▶ [Data to examine]
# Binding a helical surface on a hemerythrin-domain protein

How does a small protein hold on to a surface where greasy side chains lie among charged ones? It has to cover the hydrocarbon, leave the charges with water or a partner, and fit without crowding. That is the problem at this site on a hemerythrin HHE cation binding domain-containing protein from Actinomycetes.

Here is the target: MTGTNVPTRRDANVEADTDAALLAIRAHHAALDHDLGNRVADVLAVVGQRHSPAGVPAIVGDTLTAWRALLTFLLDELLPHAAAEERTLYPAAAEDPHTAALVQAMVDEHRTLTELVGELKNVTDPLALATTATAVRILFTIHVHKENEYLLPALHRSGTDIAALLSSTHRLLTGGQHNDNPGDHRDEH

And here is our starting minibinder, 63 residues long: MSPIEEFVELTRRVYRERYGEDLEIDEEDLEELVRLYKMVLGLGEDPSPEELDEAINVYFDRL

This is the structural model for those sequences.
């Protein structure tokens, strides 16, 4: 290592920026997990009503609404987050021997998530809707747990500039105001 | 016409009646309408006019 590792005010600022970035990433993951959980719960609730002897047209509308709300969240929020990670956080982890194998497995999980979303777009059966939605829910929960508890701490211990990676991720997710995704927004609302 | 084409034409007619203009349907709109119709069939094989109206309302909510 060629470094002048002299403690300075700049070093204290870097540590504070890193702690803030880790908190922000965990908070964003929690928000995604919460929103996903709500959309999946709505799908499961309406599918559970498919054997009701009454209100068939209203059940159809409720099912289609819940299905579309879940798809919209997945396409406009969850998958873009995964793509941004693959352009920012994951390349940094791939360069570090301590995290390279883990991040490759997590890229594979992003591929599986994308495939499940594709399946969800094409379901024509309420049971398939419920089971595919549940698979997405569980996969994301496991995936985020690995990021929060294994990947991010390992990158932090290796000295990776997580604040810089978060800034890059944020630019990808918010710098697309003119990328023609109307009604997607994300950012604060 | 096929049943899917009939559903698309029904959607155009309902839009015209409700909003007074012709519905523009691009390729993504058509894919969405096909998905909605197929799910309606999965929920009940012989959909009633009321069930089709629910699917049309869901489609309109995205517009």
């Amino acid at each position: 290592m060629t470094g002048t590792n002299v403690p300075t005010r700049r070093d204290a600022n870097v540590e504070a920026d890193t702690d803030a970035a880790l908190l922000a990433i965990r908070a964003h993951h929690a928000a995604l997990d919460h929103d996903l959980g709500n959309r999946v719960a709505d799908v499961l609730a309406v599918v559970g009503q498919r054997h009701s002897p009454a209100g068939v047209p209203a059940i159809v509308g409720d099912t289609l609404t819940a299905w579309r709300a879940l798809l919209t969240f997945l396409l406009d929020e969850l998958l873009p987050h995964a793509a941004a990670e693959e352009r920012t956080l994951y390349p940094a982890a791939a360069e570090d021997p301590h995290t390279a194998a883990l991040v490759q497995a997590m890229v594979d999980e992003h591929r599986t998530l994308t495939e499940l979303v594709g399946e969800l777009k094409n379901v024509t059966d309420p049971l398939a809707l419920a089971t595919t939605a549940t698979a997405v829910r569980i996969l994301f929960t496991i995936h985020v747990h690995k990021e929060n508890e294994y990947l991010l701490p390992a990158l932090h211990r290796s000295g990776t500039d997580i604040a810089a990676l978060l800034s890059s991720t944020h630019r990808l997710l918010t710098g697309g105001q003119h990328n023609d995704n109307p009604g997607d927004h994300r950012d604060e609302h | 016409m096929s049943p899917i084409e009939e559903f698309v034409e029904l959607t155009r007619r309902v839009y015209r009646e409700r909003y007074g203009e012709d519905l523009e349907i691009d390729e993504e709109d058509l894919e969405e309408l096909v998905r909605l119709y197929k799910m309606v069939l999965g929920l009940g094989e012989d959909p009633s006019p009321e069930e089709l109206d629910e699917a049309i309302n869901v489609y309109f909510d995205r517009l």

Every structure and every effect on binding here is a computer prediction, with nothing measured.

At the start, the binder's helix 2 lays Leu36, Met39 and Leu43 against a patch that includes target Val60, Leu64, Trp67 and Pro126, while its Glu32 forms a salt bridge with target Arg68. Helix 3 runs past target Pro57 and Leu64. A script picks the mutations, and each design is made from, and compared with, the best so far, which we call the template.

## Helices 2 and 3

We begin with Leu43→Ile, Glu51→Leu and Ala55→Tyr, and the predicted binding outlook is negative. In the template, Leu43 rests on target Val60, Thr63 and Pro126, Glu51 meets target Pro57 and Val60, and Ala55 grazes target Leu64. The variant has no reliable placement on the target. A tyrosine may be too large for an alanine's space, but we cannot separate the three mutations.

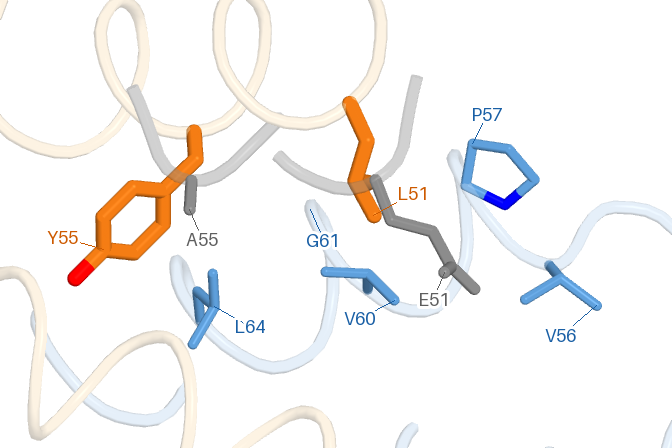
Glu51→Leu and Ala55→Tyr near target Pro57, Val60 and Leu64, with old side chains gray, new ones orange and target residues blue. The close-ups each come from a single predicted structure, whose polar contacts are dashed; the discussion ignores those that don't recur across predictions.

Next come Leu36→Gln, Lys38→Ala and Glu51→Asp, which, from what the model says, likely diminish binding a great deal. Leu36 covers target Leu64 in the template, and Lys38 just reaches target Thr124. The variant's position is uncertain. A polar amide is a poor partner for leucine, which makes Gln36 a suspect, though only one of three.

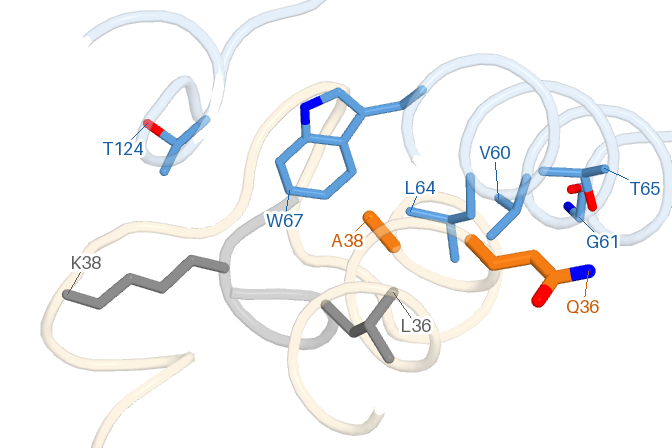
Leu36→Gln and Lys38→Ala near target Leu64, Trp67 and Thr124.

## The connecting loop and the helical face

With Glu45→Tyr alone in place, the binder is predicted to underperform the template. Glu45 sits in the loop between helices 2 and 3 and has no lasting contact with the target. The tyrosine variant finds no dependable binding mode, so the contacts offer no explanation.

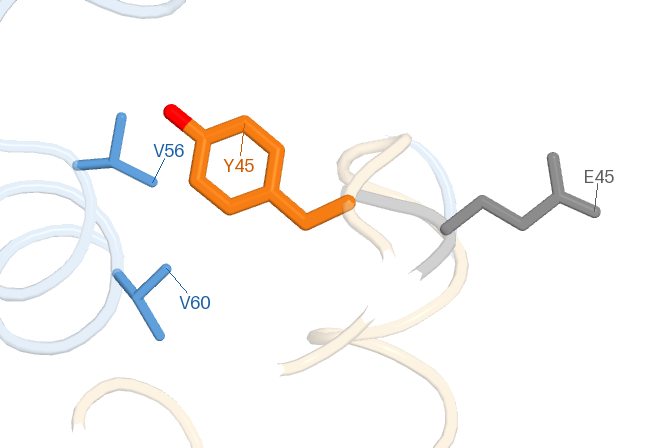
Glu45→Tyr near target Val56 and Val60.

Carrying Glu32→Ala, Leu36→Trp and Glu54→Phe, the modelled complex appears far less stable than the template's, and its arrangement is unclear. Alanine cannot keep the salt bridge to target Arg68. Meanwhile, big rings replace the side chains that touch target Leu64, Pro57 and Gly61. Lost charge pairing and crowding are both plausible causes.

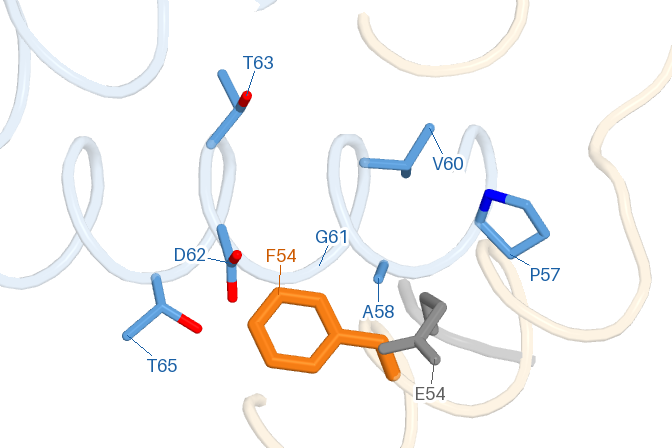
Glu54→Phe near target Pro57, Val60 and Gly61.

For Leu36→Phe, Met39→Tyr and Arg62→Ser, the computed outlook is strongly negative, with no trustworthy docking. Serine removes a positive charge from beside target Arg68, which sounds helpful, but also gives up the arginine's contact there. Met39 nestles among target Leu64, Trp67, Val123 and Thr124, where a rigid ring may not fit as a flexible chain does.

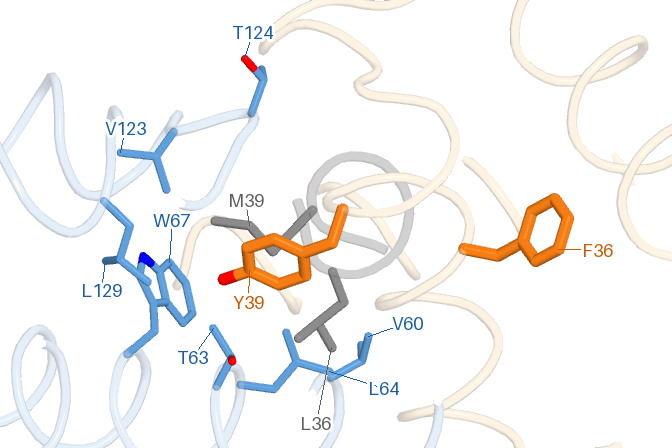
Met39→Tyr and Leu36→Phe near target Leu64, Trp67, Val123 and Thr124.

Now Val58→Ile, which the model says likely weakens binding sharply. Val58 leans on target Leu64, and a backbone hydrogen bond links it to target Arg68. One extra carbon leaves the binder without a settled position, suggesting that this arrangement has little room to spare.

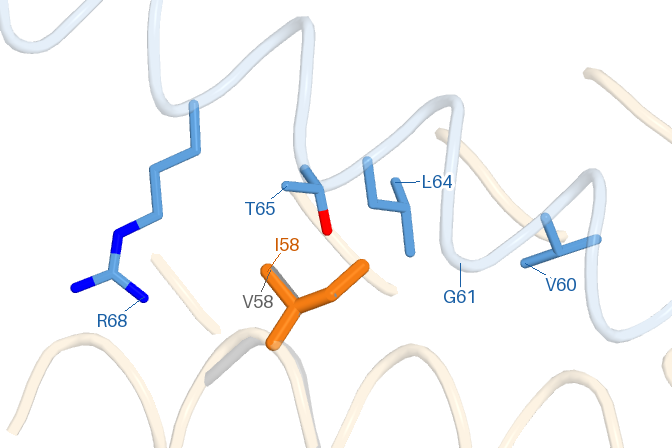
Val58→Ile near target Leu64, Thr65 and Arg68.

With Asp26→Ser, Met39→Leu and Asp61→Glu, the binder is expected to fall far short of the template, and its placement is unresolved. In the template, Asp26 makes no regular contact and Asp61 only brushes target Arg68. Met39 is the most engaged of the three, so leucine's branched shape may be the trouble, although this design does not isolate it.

▶ [Work instructions]
Once the pictures are set aside, give the rest of the material again unchanged.

▶ [Result]
# Binding a helical surface on a hemerythrin-domain protein

How does a small protein hold on to a surface where greasy side chains lie among charged ones? It has to cover the hydrocarbon, leave the charges with water or a partner, and fit without crowding. That is the problem at this site on a hemerythrin HHE cation binding domain-containing protein from Actinomycetes.

Here is the target: MTGTNVPTRRDANVEADTDAALLAIRAHHAALDHDLGNRVADVLAVVGQRHSPAGVPAIVGDTLTAWRALLTFLLDELLPHAAAEERTLYPAAAEDPHTAALVQAMVDEHRTLTELVGELKNVTDPLALATTATAVRILFTIHVHKENEYLLPALHRSGTDIAALLSSTHRLLTGGQHNDNPGDHRDEH

And here is our starting minibinder, 63 residues long: MSPIEEFVELTRRVYRERYGEDLEIDEEDLEELVRLYKMVLGLGEDPSPEELDEAINVYFDRL

This is the structural model for those sequences.
């Protein structure tokens, strides 16, 4: 290592920026997990009503609404987050021997998530809707747990500039105001 | 016409009646309408006019 590792005010600022970035990433993951959980719960609730002897047209509308709300969240929020990670956080982890194998497995999980979303777009059966939605829910929960508890701490211990990676991720997710995704927004609302 | 084409034409007619203009349907709109119709069939094989109206309302909510 060629470094002048002299403690300075700049070093204290870097540590504070890193702690803030880790908190922000965990908070964003929690928000995604919460929103996903709500959309999946709505799908499961309406599918559970498919054997009701009454209100068939209203059940159809409720099912289609819940299905579309879940798809919209997945396409406009969850998958873009995964793509941004693959352009920012994951390349940094791939360069570090301590995290390279883990991040490759997590890229594979992003591929599986994308495939499940594709399946969800094409379901024509309420049971398939419920089971595919549940698979997405569980996969994301496991995936985020690995990021929060294994990947991010390992990158932090290796000295990776997580604040810089978060800034890059944020630019990808918010710098697309003119990328023609109307009604997607994300950012604060 | 096929049943899917009939559903698309029904959607155009309902839009015209409700909003007074012709519905523009691009390729993504058509894919969405096909998905909605197929799910309606999965929920009940012989959909009633009321069930089709629910699917049309869901489609309109995205517009």
């Amino acid at each position: 290592m060629t470094g002048t590792n002299v403690p300075t005010r700049r070093d204290a600022n870097v540590e504070a920026d890193t702690d803030a970035a880790l908190l922000a990433i965990r908070a964003h993951h929690a928000a995604l997990d919460h929103d996903l959980g709500n959309r999946v719960a709505d799908v499961l609730a309406v599918v559970g009503q498919r054997h009701s002897p009454a209100g068939v047209p209203a059940i159809v509308g409720d099912t289609l609404t819940a299905w579309r709300a879940l798809l919209t969240f997945l396409l406009d929020e969850l998958l873009p987050h995964a793509a941004a990670e693959e352009r920012t956080l994951y390349p940094a982890a791939a360069e570090d021997p301590h995290t390279a194998a883990l991040v490759q497995a997590m890229v594979d999980e992003h591929r599986t998530l994308t495939e499940l979303v594709g399946e969800l777009k094409n379901v024509t059966d309420p049971l398939a809707l419920a089971t595919t939605a549940t698979a997405v829910r569980i996969l994301f929960t496991i995936h985020v747990h690995k990021e929060n508890e294994y990947l991010l701490p390992a990158l932090h211990r290796s000295g990776t500039d997580i604040a810089a990676l978060l800034s890059s991720t944020h630019r990808l997710l918010t710098g697309g105001q003119h990328n023609d995704n109307p009604g997607d927004h994300r950012d604060e609302h | 016409m096929s049943p899917i084409e009939e559903f698309v034409e029904l959607t155009r007619r309902v839009y015209r009646e409700r909003y007074g203009e012709d519905l523009e349907i691009d390729e993504e709109d058509l894919e969405e309408l096909v998905r909605l119709y197929k799910m309606v069939l999965g929920l009940g094989e012989d959909p009633s006019p009321e069930e089709l109206d629910e699917a049309i309302n869901v489609y309109f909510d995205r517009l």

Every structure and every effect on binding here is a computer prediction, with nothing measured.

At the start, the binder's helix 2 lays Leu36, Met39 and Leu43 against a patch that includes target Val60, Leu64, Trp67 and Pro126, while its Glu32 forms a salt bridge with target Arg68. Helix 3 runs past target Pro57 and Leu64. A script picks the mutations, and each design is made from, and compared with, the best so far, which we call the template.

## Helices 2 and 3

We begin with Leu43→Ile, Glu51→Leu and Ala55→Tyr, and the predicted binding outlook is negative. In the template, Leu43 rests on target Val60, Thr63 and Pro126, Glu51 meets target Pro57 and Val60, and Ala55 grazes target Leu64. The variant has no reliable placement on the target. A tyrosine may be too large for an alanine's space, but we cannot separate the three mutations.

Glu51→Leu and Ala55→Tyr near target Pro57, Val60 and Leu64, with old side chains gray, new ones orange and target residues blue. The close-ups each come from a single predicted structure, whose polar contacts are dashed; the discussion ignores those that don't recur across predictions.

Next come Leu36→Gln, Lys38→Ala and Glu51→Asp, which, from what the model says, likely diminish binding a great deal. Leu36 covers target Leu64 in the template, and Lys38 just reaches target Thr124. The variant's position is uncertain. A polar amide is a poor partner for leucine, which makes Gln36 a suspect, though only one of three.

Leu36→Gln and Lys38→Ala near target Leu64, Trp67 and Thr124.

## The connecting loop and the helical face

With Glu45→Tyr alone in place, the binder is predicted to underperform the template. Glu45 sits in the loop between helices 2 and 3 and has no lasting contact with the target. The tyrosine variant finds no dependable binding mode, so the contacts offer no explanation.

Glu45→Tyr near target Val56 and Val60.

Carrying Glu32→Ala, Leu36→Trp and Glu54→Phe, the modelled complex appears far less stable than the template's, and its arrangement is unclear. Alanine cannot keep the salt bridge to target Arg68. Meanwhile, big rings replace the side chains that touch target Leu64, Pro57 and Gly61. Lost charge pairing and crowding are both plausible causes.

Glu54→Phe near target Pro57, Val60 and Gly61.

For Leu36→Phe, Met39→Tyr and Arg62→Ser, the computed outlook is strongly negative, with no trustworthy docking. Serine removes a positive charge from beside target Arg68, which sounds helpful, but also gives up the arginine's contact there. Met39 nestles among target Leu64, Trp67, Val123 and Thr124, where a rigid ring may not fit as a flexible chain does.

Met39→Tyr and Leu36→Phe near target Leu64, Trp67, Val123 and Thr124.

Now Val58→Ile, which the model says likely weakens binding sharply. Val58 leans on target Leu64, and a backbone hydrogen bond links it to target Arg68. One extra carbon leaves the binder without a settled position, suggesting that this arrangement has little room to spare.

Val58→Ile near target Leu64, Thr65 and Arg68.

With Asp26→Ser, Met39→Leu and Asp61→Glu, the binder is expected to fall far short of the template, and its placement is unresolved. In the template, Asp26 makes no regular contact and Asp61 only brushes target Arg68. Met39 is the most engaged of the three, so leucine's branched shape may be the trouble, although this design does not isolate it.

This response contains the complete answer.